--- START ---
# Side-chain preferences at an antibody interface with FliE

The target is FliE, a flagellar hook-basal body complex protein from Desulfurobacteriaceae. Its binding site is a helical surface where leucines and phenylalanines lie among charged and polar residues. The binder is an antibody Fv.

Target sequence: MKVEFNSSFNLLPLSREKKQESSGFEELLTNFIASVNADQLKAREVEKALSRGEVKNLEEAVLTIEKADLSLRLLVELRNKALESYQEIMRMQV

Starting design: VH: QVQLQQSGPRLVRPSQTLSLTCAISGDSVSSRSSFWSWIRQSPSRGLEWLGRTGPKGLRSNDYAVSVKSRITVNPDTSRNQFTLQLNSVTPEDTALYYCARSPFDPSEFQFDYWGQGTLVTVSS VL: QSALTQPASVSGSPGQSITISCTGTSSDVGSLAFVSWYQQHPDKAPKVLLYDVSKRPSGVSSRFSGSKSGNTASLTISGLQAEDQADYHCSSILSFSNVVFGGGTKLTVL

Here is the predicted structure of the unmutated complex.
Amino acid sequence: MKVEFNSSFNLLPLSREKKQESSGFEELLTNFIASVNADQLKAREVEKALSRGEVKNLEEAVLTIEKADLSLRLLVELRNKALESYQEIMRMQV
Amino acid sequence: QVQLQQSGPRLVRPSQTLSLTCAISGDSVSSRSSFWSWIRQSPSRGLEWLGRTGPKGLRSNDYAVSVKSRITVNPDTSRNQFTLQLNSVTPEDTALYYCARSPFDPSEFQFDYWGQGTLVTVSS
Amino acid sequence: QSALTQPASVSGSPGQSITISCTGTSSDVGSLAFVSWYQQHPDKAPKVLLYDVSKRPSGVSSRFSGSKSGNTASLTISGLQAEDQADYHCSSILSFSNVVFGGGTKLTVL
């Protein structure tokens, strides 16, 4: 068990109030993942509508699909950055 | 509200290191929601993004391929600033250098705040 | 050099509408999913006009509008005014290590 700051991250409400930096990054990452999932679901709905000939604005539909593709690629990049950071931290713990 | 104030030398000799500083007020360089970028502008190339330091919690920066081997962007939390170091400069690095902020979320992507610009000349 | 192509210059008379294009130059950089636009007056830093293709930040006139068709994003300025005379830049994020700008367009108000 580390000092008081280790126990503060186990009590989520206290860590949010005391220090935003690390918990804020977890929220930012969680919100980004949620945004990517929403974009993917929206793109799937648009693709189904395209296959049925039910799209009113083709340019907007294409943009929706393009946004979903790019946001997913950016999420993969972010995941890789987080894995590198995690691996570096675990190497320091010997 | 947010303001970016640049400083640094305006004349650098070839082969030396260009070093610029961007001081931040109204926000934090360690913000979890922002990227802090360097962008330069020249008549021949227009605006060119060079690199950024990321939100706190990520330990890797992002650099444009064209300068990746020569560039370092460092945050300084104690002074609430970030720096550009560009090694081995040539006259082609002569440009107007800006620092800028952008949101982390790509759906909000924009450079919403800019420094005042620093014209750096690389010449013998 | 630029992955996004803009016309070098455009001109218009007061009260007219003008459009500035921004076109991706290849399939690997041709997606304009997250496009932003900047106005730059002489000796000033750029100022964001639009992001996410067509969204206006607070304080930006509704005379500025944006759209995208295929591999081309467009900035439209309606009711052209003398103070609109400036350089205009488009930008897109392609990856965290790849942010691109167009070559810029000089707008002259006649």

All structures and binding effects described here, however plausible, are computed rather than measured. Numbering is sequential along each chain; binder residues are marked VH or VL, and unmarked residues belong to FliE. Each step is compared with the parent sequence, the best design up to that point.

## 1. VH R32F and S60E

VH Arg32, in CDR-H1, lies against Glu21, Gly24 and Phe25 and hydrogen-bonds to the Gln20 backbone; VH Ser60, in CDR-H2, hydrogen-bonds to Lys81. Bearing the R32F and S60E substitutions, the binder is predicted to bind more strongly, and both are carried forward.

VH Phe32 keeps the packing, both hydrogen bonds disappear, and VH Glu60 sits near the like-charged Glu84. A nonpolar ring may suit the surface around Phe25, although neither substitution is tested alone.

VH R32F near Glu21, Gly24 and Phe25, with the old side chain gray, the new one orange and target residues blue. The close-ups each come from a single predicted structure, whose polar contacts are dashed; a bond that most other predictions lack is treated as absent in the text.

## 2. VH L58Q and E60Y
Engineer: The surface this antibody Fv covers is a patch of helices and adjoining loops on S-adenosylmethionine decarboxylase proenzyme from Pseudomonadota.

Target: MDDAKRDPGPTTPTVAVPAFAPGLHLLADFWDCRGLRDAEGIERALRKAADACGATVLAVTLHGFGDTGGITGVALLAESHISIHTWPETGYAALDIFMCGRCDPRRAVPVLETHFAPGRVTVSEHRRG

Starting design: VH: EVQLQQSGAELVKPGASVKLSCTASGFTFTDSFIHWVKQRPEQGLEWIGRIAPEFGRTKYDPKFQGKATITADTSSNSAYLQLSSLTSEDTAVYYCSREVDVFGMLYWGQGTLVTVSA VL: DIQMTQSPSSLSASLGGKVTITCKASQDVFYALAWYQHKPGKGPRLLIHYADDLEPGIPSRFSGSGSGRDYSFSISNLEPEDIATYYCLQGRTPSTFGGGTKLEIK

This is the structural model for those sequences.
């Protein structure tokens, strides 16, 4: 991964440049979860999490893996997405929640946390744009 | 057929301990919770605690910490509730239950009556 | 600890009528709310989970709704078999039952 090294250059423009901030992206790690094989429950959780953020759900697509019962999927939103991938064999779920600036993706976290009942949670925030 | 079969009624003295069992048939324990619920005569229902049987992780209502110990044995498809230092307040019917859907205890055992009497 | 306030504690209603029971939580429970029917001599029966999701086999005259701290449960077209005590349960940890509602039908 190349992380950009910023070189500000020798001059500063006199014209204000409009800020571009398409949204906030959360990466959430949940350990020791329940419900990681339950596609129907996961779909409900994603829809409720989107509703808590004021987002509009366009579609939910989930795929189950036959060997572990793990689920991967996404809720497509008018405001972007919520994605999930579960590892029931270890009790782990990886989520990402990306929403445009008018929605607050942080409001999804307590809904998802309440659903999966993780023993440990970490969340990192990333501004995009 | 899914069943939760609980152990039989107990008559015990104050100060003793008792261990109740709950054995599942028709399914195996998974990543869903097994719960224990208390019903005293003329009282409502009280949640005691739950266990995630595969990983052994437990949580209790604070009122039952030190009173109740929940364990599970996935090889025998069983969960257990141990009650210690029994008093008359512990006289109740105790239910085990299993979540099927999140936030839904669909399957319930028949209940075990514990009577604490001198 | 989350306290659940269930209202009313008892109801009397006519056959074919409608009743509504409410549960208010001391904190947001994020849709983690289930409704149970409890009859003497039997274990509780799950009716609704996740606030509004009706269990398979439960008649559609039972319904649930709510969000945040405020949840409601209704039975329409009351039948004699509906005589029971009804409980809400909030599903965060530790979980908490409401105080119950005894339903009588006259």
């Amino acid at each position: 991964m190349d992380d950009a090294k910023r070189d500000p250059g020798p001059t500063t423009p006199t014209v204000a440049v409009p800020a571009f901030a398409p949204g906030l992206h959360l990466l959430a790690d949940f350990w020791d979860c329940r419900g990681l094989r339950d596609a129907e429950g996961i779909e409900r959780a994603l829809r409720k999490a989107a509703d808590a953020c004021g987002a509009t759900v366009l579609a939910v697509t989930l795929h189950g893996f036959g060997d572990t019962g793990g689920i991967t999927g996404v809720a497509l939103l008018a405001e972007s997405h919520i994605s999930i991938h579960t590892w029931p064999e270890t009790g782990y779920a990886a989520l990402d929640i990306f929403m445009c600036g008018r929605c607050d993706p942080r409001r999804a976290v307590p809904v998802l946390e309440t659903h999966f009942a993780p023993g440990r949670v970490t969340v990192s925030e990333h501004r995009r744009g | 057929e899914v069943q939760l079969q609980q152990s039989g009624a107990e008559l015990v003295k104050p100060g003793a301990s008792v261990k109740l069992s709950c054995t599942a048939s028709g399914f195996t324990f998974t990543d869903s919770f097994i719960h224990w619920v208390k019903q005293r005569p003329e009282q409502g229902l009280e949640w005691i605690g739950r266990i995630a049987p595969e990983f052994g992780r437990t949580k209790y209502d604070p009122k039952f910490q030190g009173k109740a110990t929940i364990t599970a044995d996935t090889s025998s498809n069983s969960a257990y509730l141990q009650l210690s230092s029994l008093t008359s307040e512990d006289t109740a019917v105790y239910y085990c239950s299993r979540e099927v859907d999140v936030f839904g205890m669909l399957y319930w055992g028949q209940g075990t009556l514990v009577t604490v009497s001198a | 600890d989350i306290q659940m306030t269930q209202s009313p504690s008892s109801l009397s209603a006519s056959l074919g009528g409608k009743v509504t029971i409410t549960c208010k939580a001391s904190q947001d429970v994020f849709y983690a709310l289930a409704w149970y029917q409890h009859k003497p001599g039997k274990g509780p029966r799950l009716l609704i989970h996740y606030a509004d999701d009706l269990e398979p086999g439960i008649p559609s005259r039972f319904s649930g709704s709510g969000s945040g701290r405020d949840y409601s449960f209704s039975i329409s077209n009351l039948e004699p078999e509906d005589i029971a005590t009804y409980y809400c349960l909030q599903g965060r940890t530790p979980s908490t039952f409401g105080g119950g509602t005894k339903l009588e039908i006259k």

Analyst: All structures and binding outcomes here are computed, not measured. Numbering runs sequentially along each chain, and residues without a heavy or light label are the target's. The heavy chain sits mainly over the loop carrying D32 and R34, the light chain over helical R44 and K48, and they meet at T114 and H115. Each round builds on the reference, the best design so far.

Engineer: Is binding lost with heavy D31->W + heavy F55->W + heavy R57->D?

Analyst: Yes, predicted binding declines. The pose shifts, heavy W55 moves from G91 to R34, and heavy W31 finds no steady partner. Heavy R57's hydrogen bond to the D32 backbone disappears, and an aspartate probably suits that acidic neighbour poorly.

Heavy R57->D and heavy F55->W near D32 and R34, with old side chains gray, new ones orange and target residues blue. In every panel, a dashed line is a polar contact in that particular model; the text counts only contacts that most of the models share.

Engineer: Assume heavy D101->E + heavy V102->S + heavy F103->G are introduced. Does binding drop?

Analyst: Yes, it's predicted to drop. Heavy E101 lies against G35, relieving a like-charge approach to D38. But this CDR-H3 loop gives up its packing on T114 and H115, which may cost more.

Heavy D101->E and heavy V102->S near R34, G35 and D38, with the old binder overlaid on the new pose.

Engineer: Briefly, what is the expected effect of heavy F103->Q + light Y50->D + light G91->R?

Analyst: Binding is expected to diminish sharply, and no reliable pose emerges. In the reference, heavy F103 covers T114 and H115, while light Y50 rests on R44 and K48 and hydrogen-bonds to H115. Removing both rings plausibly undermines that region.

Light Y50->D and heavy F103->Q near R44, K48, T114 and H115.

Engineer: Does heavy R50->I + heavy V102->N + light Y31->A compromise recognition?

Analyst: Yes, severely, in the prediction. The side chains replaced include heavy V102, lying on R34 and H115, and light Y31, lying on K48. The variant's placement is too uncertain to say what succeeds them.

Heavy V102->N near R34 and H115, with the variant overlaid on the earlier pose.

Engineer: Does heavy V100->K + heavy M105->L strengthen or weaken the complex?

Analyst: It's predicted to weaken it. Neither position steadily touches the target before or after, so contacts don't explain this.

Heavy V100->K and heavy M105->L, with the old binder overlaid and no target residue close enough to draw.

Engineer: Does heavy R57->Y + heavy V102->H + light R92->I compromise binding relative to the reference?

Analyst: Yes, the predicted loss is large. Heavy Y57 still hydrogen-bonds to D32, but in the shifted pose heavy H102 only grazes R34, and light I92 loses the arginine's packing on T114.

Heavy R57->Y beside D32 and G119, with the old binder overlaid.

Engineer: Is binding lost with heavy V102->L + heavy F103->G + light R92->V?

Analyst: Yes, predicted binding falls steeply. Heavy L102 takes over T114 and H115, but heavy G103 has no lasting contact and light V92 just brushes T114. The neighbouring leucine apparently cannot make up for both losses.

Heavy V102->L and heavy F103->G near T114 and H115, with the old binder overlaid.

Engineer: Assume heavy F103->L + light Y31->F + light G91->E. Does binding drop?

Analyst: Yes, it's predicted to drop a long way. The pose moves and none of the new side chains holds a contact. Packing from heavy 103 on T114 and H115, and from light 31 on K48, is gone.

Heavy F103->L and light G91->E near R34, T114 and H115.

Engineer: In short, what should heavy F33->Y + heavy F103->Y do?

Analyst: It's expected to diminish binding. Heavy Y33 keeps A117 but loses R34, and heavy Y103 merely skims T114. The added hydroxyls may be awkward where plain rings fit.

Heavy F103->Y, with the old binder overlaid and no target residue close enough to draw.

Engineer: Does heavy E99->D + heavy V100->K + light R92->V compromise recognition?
--- END ---
WHAT IS NEEDED:
Only the lines above from the one with "Analyst: Yes, it's predicted to drop." through the one with "Engineer: Briefly, what" should be duplicated, character for character.

TASK ANSWER:
Analyst: Yes, it's predicted to drop. Heavy E101 lies against G35, relieving a like-charge approach to D38. But this CDR-H3 loop gives up its packing on T114 and H115, which may cost more.

Heavy D101->E and heavy V102->S near R34, G35 and D38, with the old binder overlaid on the new pose.

Engineer: Briefly, what is the expected effect of heavy F103->Q + light Y50->D + light G91->R?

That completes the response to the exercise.